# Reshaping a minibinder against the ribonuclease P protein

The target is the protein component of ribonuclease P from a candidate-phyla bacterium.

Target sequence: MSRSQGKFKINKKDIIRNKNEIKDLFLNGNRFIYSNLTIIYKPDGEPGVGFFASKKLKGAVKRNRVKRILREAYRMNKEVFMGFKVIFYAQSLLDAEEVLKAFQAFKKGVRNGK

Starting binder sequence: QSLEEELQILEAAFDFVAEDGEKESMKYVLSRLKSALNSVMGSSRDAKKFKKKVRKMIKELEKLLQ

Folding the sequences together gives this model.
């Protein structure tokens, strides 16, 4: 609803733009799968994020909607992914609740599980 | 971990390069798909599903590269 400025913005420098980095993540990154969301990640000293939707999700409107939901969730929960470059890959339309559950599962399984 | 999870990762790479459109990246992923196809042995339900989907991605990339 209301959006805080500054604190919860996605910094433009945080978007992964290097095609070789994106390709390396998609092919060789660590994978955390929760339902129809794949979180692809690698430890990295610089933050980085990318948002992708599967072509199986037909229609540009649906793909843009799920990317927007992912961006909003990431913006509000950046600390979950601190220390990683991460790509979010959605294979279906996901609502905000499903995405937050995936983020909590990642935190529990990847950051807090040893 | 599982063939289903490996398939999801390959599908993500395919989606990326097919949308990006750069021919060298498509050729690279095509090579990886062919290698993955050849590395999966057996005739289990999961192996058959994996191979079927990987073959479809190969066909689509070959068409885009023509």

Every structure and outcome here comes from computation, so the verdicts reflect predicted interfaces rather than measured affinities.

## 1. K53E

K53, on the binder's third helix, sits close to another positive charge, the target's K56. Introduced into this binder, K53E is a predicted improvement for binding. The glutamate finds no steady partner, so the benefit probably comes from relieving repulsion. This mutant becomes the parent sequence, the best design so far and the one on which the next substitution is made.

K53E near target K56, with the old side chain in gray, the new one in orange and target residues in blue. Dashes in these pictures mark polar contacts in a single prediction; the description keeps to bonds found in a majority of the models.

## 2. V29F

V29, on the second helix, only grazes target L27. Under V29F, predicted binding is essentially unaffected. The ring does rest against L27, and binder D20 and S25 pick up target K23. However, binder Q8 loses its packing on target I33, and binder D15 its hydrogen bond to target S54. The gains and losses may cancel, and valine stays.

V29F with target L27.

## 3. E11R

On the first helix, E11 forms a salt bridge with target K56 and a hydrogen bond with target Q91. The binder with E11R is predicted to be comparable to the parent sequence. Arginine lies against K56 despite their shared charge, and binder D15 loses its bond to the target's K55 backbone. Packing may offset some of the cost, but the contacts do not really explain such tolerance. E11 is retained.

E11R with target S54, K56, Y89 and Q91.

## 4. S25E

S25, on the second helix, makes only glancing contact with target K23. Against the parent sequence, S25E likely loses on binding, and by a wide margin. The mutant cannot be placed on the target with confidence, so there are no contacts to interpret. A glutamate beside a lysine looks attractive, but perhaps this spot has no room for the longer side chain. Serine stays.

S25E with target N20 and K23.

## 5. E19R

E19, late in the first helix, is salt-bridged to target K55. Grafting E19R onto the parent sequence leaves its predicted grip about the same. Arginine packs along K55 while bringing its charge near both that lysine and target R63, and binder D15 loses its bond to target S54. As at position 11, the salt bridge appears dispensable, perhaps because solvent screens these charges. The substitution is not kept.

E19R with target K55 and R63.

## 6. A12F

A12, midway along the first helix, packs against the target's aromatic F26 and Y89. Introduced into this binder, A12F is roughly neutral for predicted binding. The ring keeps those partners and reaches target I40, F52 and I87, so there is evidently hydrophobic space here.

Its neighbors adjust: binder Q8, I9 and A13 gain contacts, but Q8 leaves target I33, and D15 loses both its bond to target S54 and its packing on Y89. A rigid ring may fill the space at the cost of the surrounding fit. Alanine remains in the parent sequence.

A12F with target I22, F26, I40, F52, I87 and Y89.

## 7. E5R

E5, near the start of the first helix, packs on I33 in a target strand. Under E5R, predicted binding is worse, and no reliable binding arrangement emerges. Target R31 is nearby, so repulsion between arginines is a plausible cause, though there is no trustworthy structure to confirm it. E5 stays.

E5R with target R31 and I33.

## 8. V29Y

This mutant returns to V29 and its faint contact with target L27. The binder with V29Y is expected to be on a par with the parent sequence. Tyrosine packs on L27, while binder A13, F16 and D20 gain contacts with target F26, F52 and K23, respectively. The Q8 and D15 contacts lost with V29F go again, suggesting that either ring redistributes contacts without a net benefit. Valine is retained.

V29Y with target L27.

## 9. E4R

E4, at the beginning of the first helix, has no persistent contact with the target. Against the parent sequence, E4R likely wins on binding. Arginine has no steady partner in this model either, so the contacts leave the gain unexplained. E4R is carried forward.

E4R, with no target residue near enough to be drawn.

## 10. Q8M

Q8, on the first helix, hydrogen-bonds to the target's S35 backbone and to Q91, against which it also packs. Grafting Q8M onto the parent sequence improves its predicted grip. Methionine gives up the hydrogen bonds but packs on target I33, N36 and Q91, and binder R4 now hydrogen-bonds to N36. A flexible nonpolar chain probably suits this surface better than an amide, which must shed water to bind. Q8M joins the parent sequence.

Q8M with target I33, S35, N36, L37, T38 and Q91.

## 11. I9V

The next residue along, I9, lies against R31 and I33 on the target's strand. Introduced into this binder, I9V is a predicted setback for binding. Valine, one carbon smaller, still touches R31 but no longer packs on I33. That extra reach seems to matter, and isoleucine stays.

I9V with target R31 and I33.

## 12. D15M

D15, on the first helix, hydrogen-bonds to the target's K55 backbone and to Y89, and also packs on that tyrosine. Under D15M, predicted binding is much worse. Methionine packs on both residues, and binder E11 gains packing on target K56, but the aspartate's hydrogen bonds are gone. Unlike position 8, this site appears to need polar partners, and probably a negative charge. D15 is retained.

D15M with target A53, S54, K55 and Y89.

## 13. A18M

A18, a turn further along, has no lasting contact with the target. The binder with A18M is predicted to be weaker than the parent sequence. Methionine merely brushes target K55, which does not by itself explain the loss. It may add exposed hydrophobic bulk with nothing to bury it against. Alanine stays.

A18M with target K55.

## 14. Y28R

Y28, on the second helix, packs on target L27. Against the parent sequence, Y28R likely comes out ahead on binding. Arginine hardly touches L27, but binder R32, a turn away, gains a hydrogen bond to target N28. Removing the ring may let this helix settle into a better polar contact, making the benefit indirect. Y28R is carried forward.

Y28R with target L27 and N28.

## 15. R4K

- **Activity**
Show all lines in the entries above where the word "worse" appears.

- **Response box**
E5, near the start of the first helix, packs on I33 in a target strand. Under E5R, predicted binding is worse, and no reliable binding arrangement emerges. Target R31 is nearby, so repulsion between arginines is a plausible cause, though there is no trustworthy structure to confirm it. E5 stays.
D15, on the first helix, hydrogen-bonds to the target's K55 backbone and to Y89, and also packs on that tyrosine. Under D15M, predicted binding is much worse. Methionine packs on both residues, and binder E11 gains packing on target K56, but the aspartate's hydrogen bonds are gone. Unlike position 8, this site appears to need polar partners, and probably a negative charge. D15 is retained.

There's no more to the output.